Shares of Chinese video site Youku (YOKU) soared on its IPO today, closing at $33.44, which is 160 percent above its offering price of $12.80. Since Youku’s 15.8 million shares of American Depository Receipts (ADRs) represent 16 percent of the total shares, the closing price gives Beijing-based Youku a market cap of roughly $3.3 billion. In other words, it is worth more than AOL (owner of TechCrunch), which has a market cap of $2.7 billion.
Earlier today, I referred to Youku as the YouTube of China, but it is more like the Hulu of China. About two thirds of the videos on YouKu are syndicated from traditional media companies in China. The company was founded in November, 2005 and the site launched in December, 2006. YouKu never really relied on user-generated content because it took longer to develop as a phenomenon in China than the U.S. “Unlike the US, we are still in the development phase for user generated content so we didn’t rely on that,” CEO Victor Koo tells me.
YouKu boasts 40 percent penetration rate among the 420 million Chinese people on the Internet, or about 200 million unique visitors a month in China (comScore estimates a smaller 78 million). Koo describes the IPO as a “graduation ceremony” in China and hopes to leverage it to extend his lead there among mainstream video sites. The company currently relies on video advertising, and recently launched a paid subscription service in beta along the lines of Hulu Plus.

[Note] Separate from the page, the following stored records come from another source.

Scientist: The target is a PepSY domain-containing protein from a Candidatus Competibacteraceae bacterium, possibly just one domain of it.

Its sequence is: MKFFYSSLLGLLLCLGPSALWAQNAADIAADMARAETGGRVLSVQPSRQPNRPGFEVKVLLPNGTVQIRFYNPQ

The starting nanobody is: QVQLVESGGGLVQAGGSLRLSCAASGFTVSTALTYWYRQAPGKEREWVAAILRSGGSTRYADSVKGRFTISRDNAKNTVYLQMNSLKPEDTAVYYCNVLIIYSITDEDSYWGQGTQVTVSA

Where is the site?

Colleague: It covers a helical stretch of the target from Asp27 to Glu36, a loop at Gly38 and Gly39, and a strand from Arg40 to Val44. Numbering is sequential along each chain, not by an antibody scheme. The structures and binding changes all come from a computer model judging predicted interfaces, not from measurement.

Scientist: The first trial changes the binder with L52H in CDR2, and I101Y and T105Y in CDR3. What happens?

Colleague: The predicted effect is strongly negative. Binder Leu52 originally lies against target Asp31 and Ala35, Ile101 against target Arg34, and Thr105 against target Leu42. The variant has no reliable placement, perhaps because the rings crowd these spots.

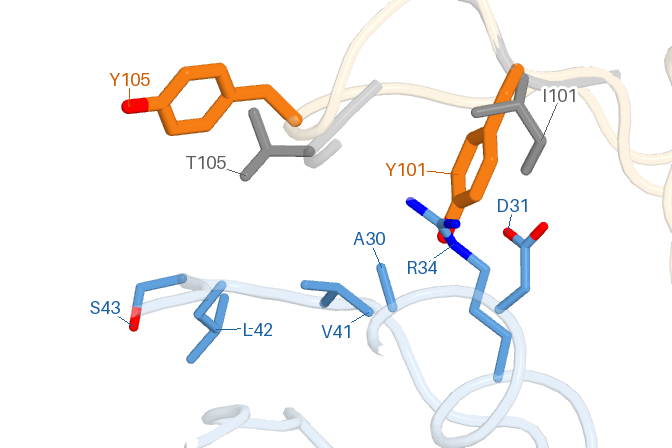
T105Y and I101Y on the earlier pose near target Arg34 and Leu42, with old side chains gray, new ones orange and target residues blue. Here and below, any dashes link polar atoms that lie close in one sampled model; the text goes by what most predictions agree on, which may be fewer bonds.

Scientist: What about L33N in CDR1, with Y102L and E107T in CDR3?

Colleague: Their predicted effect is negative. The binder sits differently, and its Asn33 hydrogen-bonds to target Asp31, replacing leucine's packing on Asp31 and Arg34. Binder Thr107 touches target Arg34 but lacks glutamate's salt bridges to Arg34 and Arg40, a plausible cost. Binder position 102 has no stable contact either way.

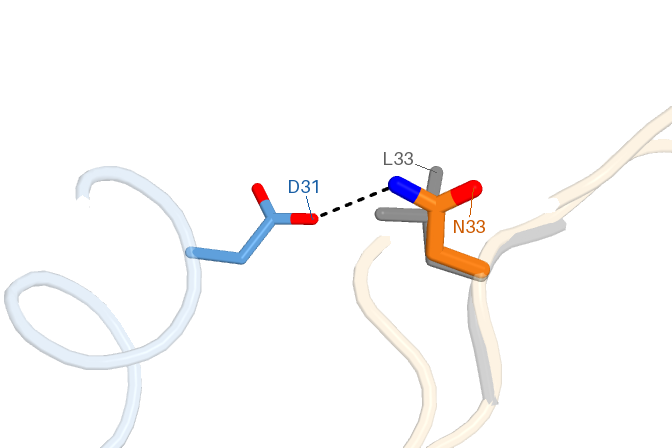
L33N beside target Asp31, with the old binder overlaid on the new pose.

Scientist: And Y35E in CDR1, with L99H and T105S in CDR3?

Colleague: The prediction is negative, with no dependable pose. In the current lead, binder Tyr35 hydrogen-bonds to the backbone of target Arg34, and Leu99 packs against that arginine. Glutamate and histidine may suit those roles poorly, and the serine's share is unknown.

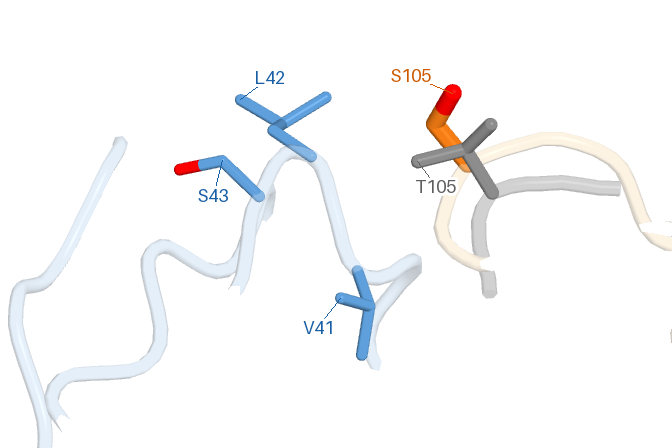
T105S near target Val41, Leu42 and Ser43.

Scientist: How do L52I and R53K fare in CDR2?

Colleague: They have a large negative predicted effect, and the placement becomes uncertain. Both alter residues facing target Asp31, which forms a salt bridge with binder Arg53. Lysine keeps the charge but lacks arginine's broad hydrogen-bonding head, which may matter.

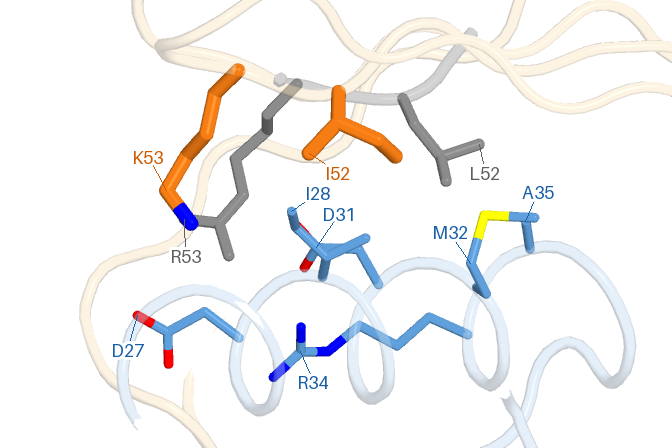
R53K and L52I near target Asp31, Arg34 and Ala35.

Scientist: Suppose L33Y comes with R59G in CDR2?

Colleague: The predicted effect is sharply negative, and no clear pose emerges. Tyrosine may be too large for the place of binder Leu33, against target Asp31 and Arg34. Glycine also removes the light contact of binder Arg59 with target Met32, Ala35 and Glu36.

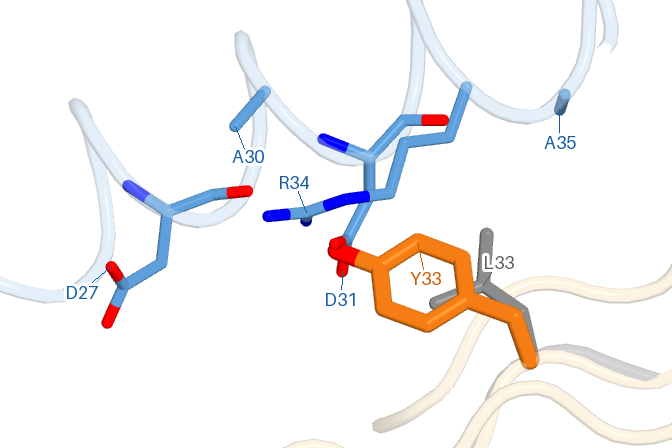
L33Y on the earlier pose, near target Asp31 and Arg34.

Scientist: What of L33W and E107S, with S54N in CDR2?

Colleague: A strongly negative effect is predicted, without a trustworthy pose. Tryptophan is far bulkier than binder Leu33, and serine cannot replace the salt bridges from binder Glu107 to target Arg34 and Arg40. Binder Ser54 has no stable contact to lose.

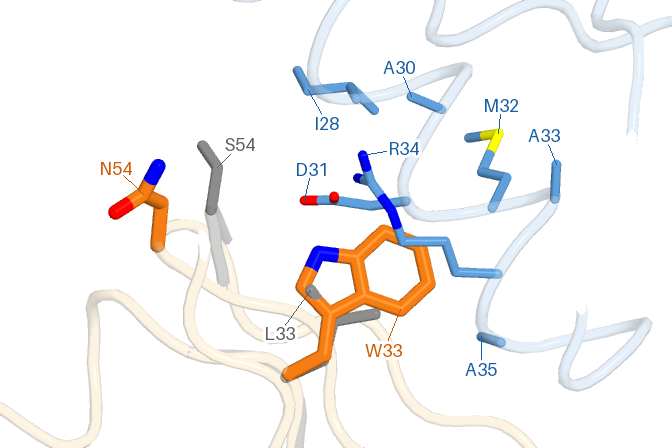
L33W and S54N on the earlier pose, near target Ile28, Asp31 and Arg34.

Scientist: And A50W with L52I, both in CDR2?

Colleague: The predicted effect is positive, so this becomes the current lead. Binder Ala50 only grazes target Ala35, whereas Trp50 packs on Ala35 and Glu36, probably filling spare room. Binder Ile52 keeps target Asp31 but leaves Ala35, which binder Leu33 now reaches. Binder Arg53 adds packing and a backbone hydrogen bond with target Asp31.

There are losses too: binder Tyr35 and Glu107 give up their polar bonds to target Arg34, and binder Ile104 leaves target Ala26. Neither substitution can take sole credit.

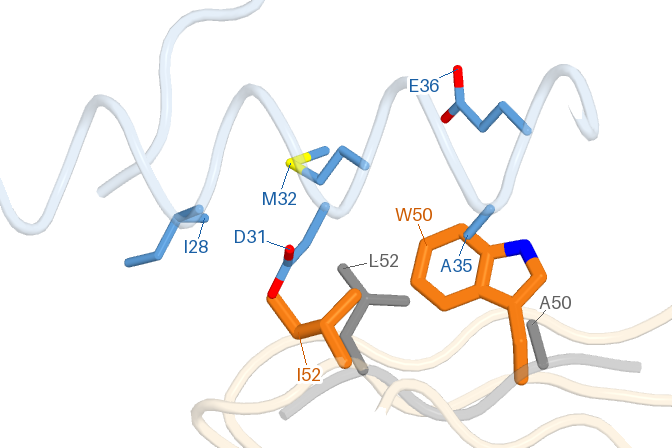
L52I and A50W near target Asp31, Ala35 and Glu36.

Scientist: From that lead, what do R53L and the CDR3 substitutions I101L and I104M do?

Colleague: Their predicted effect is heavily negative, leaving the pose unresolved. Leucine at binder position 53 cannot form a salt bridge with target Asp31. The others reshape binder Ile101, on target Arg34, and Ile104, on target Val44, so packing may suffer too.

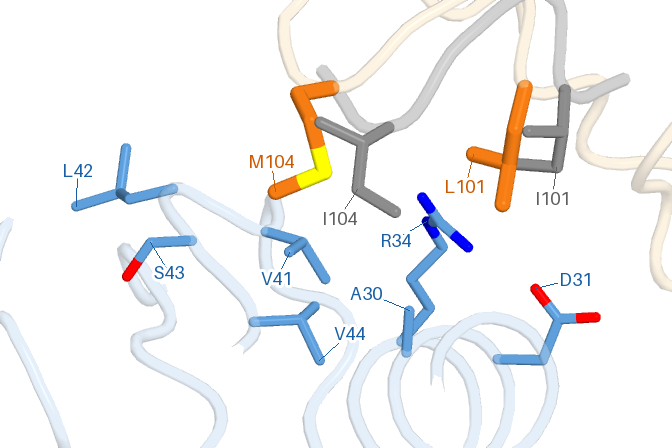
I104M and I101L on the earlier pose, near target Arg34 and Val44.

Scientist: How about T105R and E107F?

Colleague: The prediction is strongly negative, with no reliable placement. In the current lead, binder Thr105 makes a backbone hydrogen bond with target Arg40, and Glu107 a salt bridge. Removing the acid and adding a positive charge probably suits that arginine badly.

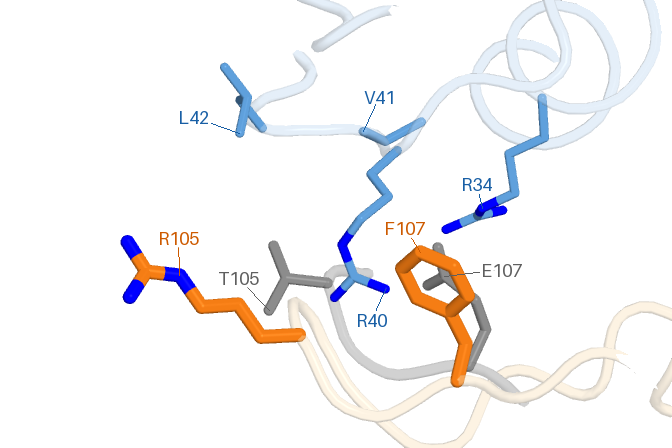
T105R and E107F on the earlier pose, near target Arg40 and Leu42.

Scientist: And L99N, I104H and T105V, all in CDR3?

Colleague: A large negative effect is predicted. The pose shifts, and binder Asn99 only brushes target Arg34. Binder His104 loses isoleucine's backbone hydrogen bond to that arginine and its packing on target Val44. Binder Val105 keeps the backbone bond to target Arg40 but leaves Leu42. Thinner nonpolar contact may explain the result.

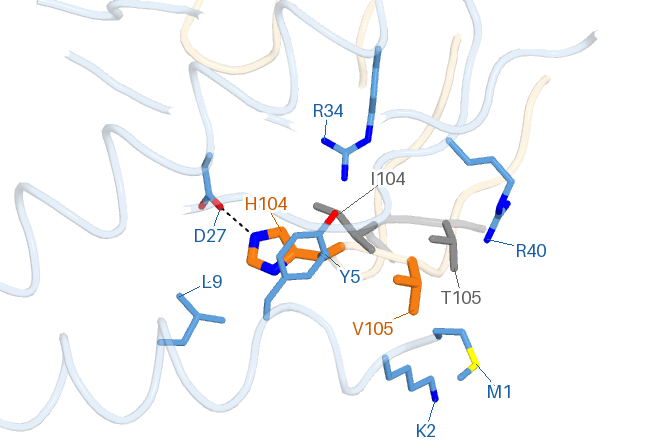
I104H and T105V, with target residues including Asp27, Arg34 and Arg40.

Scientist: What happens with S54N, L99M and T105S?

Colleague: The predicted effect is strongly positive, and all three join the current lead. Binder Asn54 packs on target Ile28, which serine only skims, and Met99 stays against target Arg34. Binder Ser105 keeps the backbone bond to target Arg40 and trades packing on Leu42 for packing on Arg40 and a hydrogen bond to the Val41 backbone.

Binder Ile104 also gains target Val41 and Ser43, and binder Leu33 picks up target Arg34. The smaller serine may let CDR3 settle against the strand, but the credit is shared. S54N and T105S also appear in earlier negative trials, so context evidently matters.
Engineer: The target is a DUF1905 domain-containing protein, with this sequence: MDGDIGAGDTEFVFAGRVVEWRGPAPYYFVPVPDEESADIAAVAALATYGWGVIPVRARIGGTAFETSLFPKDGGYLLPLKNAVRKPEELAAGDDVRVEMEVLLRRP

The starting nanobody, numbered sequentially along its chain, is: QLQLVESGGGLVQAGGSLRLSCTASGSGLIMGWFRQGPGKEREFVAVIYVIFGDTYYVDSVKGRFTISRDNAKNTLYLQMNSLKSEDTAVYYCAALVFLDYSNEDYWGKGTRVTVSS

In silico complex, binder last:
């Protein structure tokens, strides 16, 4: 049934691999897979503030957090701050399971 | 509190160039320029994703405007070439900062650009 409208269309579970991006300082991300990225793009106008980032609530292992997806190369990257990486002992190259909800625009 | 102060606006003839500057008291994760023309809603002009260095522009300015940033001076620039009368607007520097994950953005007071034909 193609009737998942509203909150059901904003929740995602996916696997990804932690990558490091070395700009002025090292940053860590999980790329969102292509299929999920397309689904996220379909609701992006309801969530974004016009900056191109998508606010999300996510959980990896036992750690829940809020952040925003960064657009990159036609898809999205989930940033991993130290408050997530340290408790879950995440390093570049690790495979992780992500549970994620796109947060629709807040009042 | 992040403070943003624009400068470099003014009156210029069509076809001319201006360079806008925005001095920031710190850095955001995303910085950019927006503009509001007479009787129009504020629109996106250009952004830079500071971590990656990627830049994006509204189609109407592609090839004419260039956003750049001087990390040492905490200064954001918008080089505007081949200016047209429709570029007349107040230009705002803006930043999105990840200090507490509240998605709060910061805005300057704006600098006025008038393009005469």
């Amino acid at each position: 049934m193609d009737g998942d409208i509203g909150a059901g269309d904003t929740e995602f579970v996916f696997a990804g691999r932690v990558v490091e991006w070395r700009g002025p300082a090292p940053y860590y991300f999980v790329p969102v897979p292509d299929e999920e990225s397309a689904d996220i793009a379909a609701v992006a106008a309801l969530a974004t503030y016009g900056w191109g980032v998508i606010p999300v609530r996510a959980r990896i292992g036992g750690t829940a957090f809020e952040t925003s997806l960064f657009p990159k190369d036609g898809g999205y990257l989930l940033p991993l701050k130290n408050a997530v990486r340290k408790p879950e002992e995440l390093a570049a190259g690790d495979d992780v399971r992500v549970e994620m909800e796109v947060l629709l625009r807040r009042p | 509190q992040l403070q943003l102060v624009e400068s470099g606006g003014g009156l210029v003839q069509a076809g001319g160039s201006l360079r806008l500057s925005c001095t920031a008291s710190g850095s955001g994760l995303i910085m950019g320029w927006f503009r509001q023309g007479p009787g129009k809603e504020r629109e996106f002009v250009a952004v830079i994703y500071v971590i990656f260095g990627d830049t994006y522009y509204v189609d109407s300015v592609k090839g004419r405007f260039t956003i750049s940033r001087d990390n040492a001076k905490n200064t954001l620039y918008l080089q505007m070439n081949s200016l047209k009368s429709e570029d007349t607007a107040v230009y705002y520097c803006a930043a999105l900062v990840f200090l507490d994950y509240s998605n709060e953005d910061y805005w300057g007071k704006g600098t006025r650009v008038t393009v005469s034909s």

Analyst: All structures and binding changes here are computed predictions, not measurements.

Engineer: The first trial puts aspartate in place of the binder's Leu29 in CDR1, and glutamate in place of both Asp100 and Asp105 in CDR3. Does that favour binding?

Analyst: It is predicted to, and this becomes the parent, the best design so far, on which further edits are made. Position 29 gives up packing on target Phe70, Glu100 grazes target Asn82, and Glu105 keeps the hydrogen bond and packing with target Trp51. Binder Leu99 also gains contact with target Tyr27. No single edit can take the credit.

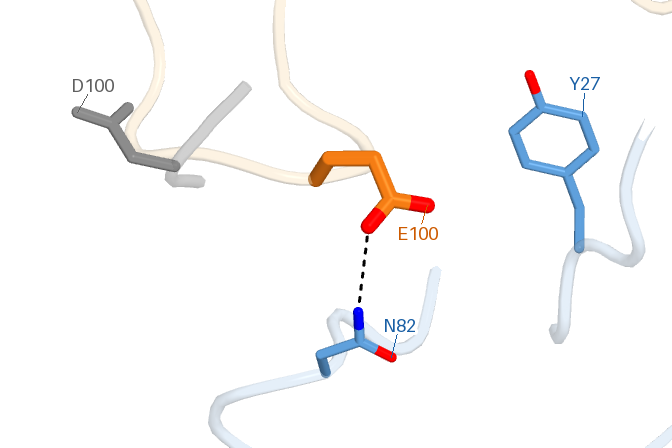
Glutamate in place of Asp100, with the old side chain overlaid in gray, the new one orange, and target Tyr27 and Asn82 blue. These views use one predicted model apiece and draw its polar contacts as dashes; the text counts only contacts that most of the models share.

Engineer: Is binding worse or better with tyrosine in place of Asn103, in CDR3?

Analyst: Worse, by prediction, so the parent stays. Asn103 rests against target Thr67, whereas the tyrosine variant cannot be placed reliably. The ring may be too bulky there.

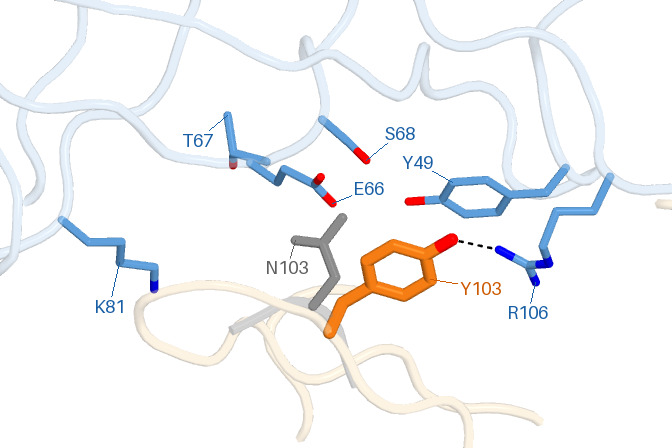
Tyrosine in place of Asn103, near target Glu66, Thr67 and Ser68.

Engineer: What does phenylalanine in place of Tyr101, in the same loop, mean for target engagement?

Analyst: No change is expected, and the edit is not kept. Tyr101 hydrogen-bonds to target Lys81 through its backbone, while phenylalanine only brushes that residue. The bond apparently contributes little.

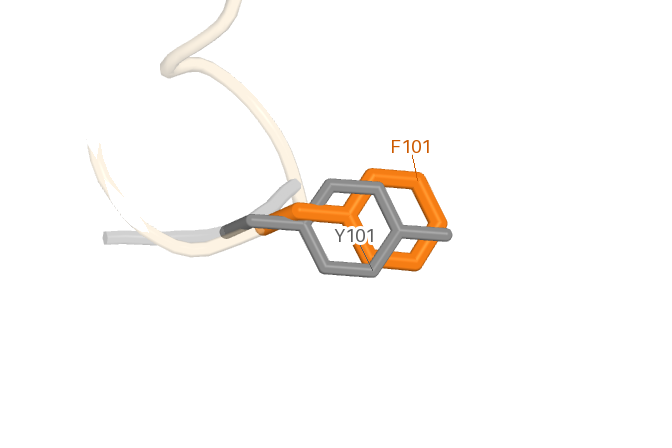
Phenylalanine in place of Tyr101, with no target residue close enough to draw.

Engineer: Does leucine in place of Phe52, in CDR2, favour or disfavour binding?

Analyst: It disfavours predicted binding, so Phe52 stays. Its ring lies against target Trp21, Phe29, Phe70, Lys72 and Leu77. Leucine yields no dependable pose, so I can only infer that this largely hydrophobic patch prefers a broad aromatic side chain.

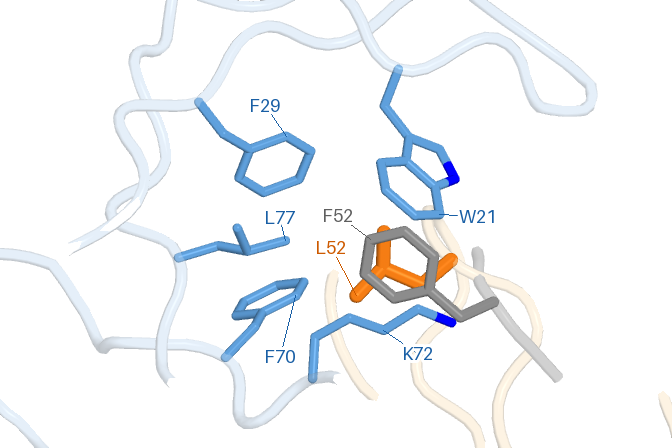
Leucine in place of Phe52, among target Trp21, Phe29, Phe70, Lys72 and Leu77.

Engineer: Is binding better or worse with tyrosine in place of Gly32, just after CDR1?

“The revenue growth is certainly growing faster than user growth,” says Koo. Most of its $35 million in revenues for the first nine months of the year came from advertising, and grew 135 percent. Viewer growth is closer to 50 percent. Even with that stellar growth and huge audience, the company still lost $25 million in the first nine months of the year. The reason for this is because advertisers in China don’t value viewers as much as they do in the U.S. Part of that has to do with vast differences in disposable income, but Youku captures more and more of Chinese consumers’ time, then it should be able to eventually charge more for its advertising as well.
But the $3.3 billion valuation is based more on the idea of owning the YouTube or Hulu of China than any tangible economic results at this point. Since it has no earnings to speak of, that gives it a trading multiple of 94 times revenue. The Internet bubble has now officially been resurrected in China via the New York Stock Exchange.